Joe LeSueur lived with Frank O’Hara from 1955 until 1965, the years when O’Hara wrote his greatest poems, including “To the Film Industry in Crisis,” “In Memory of My Feelings,” “Having a Coke with You,” and the famous Lunch Poems—so called because O’Hara wrote them during his lunch break at the Museum of Modern Art, where he worked as a curator. (The artists he championed include Jackson Pollock, Joseph Cornell, Grace Hartigan, Jane Freilicher, Joan Mitchell, and Robert Rauschenberg.) The flowering of O’Hara’s talent, cut short by a fatal car accident in 1966, produced some of the most exuberant, truly celebratory lyrics of the twentieth century. And it produced America’s greatest poet of city life since Whitman.
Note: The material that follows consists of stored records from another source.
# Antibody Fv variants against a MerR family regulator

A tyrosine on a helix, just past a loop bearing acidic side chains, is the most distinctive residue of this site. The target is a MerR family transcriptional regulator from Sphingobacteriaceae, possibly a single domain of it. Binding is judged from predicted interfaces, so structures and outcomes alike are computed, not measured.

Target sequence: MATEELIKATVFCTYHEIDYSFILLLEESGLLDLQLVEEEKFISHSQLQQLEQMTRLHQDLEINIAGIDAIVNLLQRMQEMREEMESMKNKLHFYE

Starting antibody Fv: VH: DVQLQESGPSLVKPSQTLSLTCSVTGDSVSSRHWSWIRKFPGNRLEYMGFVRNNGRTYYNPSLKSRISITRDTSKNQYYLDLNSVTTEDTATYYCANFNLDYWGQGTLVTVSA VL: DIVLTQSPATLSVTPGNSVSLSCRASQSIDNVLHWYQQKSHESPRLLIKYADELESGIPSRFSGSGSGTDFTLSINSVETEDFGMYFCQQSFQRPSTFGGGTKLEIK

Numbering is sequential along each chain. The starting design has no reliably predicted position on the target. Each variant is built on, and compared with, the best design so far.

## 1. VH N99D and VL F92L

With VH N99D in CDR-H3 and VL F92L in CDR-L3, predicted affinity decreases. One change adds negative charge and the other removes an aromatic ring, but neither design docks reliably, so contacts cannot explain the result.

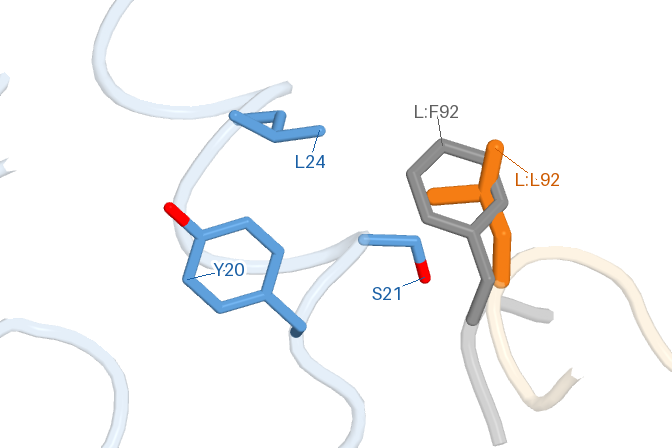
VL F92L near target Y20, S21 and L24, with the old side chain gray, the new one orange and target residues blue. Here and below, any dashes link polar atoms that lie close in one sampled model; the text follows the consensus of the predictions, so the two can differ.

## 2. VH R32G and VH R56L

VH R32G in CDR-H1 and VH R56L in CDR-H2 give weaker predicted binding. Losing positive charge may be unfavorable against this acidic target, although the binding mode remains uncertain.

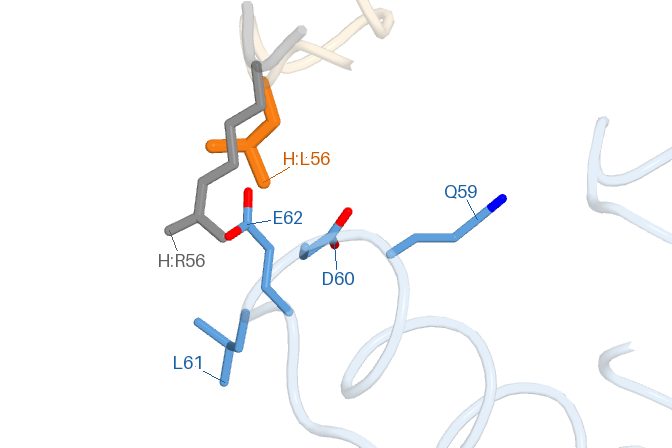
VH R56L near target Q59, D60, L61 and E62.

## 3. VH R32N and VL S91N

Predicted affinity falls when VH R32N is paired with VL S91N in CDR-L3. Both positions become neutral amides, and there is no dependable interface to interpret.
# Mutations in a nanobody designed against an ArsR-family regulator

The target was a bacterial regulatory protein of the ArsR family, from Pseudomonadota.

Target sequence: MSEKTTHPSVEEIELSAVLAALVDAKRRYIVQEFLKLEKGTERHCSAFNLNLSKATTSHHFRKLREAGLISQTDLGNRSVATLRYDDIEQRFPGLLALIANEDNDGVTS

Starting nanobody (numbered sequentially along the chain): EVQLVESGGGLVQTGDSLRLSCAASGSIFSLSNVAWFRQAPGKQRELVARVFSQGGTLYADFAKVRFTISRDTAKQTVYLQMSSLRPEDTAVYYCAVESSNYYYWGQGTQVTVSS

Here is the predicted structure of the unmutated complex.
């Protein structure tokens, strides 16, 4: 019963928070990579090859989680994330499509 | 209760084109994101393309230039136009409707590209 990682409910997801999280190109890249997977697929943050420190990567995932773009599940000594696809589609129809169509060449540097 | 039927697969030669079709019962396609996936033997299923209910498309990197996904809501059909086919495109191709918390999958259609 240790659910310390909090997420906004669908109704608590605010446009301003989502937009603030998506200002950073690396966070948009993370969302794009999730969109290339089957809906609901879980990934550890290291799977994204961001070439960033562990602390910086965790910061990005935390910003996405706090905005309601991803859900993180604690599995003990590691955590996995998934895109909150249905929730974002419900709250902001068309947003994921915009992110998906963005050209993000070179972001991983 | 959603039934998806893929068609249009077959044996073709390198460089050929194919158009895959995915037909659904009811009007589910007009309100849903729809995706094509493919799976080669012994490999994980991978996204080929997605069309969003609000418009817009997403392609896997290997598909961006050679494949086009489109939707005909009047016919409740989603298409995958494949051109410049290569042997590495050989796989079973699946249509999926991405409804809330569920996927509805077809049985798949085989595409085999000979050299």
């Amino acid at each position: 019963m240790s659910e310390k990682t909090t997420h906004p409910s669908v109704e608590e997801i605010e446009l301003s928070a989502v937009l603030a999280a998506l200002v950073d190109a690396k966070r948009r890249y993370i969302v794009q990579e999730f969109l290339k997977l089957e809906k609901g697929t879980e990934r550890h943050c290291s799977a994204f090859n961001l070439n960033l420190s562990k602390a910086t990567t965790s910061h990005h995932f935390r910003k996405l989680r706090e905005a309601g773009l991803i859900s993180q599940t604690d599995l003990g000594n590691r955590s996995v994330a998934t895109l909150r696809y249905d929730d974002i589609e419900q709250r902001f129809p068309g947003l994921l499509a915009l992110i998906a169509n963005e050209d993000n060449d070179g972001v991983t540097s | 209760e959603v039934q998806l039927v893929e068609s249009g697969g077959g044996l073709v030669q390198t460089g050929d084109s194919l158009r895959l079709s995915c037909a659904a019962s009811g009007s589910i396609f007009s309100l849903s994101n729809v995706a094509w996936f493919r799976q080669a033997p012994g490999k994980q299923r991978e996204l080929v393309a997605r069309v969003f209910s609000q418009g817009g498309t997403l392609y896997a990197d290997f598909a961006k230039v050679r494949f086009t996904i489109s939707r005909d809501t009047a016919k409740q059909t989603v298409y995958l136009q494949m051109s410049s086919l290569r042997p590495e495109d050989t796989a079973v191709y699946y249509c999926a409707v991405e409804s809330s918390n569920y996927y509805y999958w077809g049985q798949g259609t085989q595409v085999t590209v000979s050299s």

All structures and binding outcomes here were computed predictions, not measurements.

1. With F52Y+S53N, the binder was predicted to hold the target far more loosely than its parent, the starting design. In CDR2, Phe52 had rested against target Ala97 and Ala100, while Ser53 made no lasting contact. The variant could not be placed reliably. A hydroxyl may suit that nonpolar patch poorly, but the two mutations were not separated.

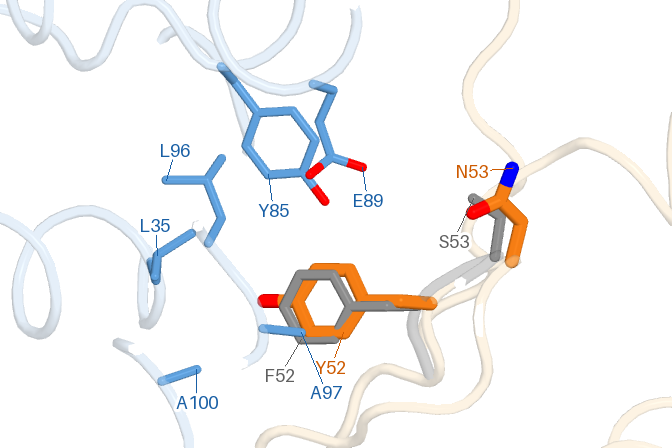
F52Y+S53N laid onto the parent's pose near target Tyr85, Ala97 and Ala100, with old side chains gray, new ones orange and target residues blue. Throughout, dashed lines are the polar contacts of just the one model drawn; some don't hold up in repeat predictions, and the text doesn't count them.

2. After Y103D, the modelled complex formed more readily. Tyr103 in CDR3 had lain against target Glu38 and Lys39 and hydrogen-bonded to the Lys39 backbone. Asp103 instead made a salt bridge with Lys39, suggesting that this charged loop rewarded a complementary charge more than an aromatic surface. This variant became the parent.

Alternating between O’Hara’s poems and LeSueur’s memory of the circumstances that inspired them, Digressions on Some Poems by Frank O’Hara is a literary commentary like no other—an affectionate, no-holds-barred memoir of O’Hara and the New York that animated his friends, lovers, movies, paintings, streets, apartments, music, parties, and pickups. This volume, which includes many of O’Hara’s best-loved poems, is the most intimate, true-to-life portrait we will ever have of this quintessential American figure and his now legendary times.

My Thoughts

I should have probably rated this book a little lower than 5 stars, but I just loved reading about queer men in the New York art scene in the 1950s and ‘60s living their lives like they mattered and not giving a fuck about what anyone else thought. It warmed my heart because we don’t see or hear these narratives very much. In case you’re not familiar with Frank O’Hara, he was a queer poet who came to prominence with his poetry collection Lunch Poems in 1965, published a year before he died in an accident on Fire Island. I first read his poetry for a class in my first year of university and of course I remembered the name mostly because he was queer at a time when it was illegal for a man to be such. His poetry can be jarring and incohesive, but it has its moments. This book is a memoir by Joe LeSueur, Frank’s roommate for over a decade and his sometimes lover, if the drinks and the mood was right. Joe handpicks poems that Frank wrote during the time he knew and lived with him and each chapter recounts his memories from what was going on at that time in their lives that may have inspired the poem. It’s catty and unabashed in all the right ways. If you’re an ex-English major nerd like me AND you also loved Patti Smith’s Just Kids, definitely seek this one out.

I remember my childhood but I remember the movies better.